--- Exercise material ---

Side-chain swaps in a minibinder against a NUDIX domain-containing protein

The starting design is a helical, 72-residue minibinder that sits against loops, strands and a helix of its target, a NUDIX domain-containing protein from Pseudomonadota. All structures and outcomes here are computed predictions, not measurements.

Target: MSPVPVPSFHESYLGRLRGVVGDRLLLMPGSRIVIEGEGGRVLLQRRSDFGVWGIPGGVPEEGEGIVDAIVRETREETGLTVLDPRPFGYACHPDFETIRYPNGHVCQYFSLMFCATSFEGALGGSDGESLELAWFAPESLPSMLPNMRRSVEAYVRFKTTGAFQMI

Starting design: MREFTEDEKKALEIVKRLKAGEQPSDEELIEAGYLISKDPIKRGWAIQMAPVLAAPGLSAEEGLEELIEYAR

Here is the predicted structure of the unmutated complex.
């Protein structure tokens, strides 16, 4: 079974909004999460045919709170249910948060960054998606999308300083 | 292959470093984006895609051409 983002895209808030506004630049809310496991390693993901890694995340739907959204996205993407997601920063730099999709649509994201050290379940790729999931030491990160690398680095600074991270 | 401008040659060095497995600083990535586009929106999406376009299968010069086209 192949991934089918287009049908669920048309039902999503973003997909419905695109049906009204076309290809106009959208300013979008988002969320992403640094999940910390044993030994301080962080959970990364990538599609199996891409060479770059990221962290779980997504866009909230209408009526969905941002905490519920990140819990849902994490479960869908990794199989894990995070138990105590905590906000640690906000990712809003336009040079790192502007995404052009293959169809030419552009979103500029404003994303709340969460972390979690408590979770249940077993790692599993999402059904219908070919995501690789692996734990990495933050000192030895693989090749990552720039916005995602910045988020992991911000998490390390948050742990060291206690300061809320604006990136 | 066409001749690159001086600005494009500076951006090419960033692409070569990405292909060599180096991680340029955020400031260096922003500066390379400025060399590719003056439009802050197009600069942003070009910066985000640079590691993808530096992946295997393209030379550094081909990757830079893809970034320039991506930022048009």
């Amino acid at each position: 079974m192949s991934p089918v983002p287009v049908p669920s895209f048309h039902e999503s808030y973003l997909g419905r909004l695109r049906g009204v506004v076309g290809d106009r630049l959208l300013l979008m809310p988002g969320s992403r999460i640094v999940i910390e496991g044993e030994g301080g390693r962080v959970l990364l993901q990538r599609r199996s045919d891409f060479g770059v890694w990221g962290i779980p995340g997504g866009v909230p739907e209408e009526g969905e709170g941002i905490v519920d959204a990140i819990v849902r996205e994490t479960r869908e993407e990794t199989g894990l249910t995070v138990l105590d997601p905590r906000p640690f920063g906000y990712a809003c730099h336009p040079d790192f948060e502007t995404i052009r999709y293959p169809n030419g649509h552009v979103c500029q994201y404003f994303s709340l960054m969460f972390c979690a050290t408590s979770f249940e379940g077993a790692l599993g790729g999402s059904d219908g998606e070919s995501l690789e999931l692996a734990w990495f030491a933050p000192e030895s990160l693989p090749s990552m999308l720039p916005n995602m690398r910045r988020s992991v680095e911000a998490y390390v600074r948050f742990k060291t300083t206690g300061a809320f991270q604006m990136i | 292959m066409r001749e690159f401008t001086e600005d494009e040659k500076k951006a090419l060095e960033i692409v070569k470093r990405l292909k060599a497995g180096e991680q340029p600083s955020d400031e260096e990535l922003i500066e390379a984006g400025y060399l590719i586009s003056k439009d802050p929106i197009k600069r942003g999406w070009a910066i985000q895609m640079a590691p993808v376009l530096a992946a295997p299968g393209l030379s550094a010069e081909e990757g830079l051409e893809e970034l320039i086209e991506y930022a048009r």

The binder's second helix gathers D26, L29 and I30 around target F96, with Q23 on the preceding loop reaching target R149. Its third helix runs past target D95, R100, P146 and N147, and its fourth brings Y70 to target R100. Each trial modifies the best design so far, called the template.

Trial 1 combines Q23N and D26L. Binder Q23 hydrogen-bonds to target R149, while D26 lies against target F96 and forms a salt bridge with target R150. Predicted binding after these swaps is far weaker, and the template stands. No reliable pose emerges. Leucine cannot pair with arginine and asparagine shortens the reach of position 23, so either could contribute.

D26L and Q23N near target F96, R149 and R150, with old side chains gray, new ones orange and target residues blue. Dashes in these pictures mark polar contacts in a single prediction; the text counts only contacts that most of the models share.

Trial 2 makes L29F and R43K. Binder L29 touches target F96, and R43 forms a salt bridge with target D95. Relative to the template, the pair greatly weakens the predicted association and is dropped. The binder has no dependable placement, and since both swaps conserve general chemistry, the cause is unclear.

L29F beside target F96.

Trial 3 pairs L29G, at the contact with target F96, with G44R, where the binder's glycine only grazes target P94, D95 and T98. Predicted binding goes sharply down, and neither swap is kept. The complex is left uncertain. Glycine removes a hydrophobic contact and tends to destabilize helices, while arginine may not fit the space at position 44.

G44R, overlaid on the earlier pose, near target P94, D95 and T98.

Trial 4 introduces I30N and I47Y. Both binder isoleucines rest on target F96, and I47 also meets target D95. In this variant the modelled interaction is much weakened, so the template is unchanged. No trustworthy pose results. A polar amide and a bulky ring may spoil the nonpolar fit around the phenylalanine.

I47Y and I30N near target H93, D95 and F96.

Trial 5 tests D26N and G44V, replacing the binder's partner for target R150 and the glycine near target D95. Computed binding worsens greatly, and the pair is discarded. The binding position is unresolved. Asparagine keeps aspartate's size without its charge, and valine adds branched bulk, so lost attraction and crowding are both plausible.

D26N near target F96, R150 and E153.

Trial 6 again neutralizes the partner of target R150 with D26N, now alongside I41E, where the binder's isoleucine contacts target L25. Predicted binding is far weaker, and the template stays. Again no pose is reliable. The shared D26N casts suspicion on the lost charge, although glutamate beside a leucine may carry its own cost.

---

§ Task requirements:
From the records above, copy out the line with "G44R, overlaid on", the line with "Trial 4 introduces", and every line between them, word for word.

§ Output:
G44R, overlaid on the earlier pose, near target P94, D95 and T98.

Trial 4 introduces I30N and I47Y. Both binder isoleucines rest on target F96, and I47 also meets target D95. In this variant the modelled interaction is much weakened, so the template is unchanged. No trustworthy pose results. A polar amide and a bulky ring may spoil the nonpolar fit around the phenylalanine.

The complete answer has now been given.